INPUT FOR THIS TASK Block Start

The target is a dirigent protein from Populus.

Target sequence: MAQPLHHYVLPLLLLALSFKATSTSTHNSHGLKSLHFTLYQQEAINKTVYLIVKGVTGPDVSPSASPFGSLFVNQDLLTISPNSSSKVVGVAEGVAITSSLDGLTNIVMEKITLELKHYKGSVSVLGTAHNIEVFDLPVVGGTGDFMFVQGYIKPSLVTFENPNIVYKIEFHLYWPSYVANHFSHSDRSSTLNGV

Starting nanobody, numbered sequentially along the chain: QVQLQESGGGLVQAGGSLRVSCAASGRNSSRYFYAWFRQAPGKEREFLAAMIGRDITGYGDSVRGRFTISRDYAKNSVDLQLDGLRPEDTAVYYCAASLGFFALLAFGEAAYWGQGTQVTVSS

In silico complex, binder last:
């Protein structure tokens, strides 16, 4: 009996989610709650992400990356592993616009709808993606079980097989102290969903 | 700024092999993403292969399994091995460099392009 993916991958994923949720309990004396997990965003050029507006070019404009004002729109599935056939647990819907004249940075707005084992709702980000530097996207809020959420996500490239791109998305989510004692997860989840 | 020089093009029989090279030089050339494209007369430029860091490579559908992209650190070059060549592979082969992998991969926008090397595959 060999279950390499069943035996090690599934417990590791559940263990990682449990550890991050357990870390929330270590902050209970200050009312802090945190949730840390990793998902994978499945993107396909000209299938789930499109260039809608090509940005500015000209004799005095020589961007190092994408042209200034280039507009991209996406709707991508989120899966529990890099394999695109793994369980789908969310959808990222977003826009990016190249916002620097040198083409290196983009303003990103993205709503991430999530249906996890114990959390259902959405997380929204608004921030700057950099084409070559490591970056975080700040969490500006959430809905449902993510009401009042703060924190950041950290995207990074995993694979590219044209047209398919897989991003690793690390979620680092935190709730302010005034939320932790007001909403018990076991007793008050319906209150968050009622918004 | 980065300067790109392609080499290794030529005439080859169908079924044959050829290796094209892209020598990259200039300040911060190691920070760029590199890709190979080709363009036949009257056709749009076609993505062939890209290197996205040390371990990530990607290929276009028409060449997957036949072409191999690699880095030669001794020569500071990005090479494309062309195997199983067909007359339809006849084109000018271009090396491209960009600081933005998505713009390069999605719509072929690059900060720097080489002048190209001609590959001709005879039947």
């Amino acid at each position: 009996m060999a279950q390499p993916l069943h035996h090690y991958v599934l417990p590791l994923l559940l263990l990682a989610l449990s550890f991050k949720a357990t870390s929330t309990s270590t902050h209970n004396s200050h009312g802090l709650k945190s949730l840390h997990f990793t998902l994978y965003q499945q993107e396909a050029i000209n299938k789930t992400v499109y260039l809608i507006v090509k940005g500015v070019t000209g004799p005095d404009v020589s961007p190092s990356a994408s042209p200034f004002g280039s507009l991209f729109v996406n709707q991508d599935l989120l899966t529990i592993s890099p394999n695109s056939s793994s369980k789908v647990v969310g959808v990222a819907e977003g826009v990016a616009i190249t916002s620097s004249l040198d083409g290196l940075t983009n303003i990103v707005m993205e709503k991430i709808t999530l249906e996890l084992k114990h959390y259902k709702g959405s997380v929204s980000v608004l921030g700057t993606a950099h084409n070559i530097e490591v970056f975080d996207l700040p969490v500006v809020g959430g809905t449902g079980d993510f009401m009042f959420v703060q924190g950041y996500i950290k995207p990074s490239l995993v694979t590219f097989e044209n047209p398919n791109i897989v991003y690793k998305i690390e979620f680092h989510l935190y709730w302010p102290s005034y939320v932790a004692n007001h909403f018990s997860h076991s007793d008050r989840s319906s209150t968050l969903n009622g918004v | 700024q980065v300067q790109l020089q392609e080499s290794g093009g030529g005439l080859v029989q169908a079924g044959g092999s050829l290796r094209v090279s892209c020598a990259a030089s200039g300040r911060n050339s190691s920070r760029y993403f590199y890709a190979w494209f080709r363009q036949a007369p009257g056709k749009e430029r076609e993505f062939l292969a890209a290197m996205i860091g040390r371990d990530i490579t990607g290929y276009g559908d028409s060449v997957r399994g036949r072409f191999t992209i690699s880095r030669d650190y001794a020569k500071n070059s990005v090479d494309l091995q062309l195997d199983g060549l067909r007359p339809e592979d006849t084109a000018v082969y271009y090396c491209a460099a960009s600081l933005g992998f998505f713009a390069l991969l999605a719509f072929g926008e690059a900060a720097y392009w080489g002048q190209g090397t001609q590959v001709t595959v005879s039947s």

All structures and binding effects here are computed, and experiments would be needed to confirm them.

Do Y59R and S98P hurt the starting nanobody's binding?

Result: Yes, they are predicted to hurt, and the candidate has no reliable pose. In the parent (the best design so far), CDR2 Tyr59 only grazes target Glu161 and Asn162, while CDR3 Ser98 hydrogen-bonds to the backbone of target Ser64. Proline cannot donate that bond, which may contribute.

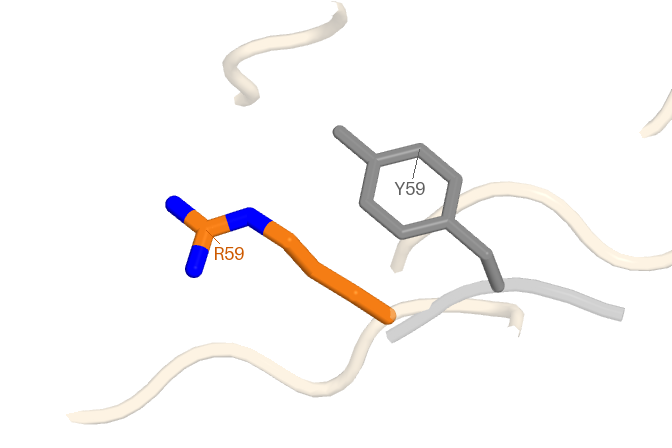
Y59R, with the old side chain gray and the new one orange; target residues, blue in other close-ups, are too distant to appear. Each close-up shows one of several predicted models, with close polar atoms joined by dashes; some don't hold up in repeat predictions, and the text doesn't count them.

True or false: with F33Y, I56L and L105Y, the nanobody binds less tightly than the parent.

INPUT FOR THIS TASK Block End

→ **EXERCISE DETAILS**
For the string "nanobody", go through the entries above and copy each line where it occurs.

→ **SOLUTION TO THIS EXERCISE**
Starting nanobody, numbered sequentially along the chain: QVQLQESGGGLVQAGGSLRVSCAASGRNSSRYFYAWFRQAPGKEREFLAAMIGRDITGYGDSVRGRFTISRDYAKNSVDLQLDGLRPEDTAVYYCAASLGFFALLAFGEAAYWGQGTQVTVSS
Do Y59R and S98P hurt the starting nanobody's binding?
True or false: with F33Y, I56L and L105Y, the nanobody binds less tightly than the parent.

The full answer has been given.